The International Monetary Fund halted a $250 million programme in December, saying that Congolese authorities had failed to provide sufficient information over the sale of the state's 25 percent stake in a copper mining project.
Democratic Republic of Congo's prime minister told journalists in the capital Kinshasa that he had held two meetings with the IMF's managing director Christine Lagarde during a trip to the United States earlier this week.
'We are in agreement that this question of mining contracts, which blocked our relations, must be resolved,' Augustin Matata Ponyo Mapon said, adding that the IMF had said it was willing to start a new programme.

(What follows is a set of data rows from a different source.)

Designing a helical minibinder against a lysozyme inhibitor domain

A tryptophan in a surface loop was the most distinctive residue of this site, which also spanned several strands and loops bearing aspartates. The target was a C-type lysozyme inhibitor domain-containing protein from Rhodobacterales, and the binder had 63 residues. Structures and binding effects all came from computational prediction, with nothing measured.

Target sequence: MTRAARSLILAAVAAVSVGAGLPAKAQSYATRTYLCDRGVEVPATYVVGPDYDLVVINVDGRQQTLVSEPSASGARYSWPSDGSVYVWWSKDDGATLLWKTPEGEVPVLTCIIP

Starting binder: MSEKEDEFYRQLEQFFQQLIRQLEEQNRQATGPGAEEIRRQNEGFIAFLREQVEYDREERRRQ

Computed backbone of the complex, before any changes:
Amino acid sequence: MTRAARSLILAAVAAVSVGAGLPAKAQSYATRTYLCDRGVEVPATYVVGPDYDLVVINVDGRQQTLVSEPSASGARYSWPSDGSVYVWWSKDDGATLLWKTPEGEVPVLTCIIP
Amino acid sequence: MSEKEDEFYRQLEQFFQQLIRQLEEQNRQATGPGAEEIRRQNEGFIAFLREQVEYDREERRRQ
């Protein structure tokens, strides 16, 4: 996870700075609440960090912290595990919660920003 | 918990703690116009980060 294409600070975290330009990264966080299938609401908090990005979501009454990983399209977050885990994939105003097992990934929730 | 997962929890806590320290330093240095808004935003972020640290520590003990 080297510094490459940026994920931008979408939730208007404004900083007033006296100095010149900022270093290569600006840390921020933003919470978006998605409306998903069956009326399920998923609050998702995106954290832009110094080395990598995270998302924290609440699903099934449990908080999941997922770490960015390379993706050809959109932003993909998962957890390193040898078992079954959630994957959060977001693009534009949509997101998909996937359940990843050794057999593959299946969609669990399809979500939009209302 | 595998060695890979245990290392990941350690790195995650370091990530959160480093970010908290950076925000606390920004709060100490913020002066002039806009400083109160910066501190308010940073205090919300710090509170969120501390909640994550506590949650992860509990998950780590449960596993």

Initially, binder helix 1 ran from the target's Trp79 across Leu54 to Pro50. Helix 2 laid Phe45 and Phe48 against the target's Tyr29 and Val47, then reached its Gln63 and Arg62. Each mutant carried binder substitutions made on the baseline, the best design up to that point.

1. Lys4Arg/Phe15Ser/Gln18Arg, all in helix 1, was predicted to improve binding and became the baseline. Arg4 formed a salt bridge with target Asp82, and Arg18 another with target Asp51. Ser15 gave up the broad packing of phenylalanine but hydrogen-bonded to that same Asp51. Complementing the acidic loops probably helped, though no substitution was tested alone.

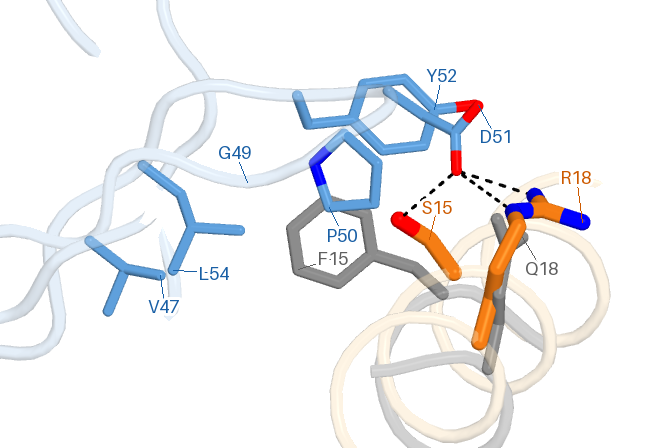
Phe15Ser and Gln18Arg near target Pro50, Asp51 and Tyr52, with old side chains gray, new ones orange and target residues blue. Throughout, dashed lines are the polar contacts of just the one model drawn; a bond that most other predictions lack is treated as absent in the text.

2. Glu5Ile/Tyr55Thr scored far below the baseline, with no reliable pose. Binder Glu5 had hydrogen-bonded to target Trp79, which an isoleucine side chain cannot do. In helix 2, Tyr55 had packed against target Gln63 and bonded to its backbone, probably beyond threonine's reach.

'There will be bilateral discussions between experts from the IMF and from the DRC to deal with this problem and provide the basis for a fresh start.'
Congo had previously promised to publish all extractive industry contracts as part of an IMF- and World Bank-backed programme to improve governance in a sector riddled with corruption.
Matata Ponyo said he had also met U.S. and World Bank officials during his trip, and said the government was committed to tackling graft in Congo, which is ranked as one of the worst places in the world to do business.
'We confirmed the determination of this government to put an end to bad governance in all sectors, including the mining sector,' he said.